[EXERCISE MATERIALS]

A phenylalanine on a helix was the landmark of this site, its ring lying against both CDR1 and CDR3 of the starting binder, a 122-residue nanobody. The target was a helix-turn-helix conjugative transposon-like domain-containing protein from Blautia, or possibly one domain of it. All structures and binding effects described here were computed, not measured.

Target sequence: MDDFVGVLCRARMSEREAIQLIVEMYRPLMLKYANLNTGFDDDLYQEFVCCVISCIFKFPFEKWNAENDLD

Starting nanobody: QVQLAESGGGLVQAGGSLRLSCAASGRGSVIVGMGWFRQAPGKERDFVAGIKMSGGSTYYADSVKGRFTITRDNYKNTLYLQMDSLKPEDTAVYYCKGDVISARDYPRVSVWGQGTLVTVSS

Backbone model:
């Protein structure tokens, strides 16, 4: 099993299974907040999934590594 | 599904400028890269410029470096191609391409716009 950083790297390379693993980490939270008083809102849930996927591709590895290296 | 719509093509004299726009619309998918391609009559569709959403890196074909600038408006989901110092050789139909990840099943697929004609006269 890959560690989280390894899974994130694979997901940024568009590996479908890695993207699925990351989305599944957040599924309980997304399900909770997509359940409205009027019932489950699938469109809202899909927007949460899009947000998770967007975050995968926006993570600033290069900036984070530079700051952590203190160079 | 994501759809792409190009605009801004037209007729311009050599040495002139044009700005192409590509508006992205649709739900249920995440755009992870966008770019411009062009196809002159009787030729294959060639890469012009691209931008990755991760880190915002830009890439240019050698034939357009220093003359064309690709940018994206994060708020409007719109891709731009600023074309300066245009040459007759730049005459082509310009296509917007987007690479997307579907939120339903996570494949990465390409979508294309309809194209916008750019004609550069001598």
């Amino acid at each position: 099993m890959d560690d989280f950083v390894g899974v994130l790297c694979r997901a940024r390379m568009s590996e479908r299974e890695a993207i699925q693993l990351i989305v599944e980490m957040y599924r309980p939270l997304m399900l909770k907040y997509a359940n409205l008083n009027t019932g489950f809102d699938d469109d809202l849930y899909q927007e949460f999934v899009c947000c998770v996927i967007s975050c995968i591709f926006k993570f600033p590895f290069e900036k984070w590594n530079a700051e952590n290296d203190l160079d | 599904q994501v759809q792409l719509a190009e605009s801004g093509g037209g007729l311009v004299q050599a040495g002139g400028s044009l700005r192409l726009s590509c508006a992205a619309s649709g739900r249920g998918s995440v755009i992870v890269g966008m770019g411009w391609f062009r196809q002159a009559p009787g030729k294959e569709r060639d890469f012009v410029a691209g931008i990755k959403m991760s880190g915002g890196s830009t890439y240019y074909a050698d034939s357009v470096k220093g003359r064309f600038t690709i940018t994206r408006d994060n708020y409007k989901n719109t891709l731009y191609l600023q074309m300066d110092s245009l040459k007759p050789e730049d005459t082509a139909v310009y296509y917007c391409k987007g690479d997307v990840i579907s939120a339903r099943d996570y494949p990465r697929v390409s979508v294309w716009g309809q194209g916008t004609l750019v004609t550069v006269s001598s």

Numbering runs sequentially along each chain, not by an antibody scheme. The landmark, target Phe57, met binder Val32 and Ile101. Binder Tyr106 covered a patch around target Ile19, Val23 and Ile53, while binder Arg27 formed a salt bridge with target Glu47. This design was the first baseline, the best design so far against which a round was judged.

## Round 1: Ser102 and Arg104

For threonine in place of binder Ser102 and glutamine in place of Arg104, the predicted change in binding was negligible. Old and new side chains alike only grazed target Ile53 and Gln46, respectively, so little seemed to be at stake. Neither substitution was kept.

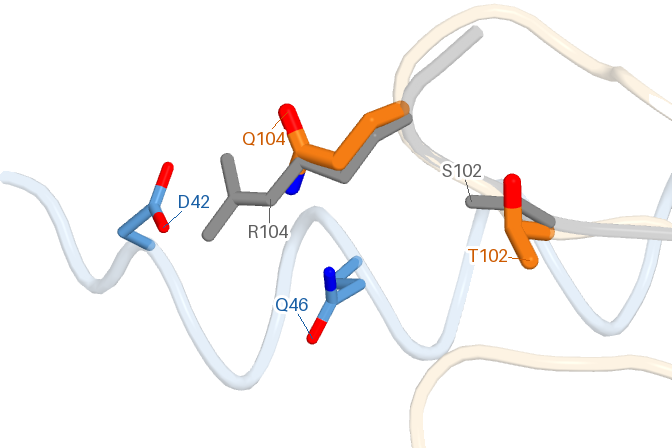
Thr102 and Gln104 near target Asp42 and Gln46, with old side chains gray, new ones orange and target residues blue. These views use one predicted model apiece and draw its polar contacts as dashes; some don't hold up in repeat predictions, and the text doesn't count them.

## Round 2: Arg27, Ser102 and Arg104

[/EXERCISE MATERIALS]

## DIRECTIONS
Every line above that holds the string "model" should be copied out.

## RESULT
Backbone model:
Thr102 and Gln104 near target Asp42 and Gln46, with old side chains gray, new ones orange and target residues blue. These views use one predicted model apiece and draw its polar contacts as dashes; some don't hold up in repeat predictions, and the text doesn't count them.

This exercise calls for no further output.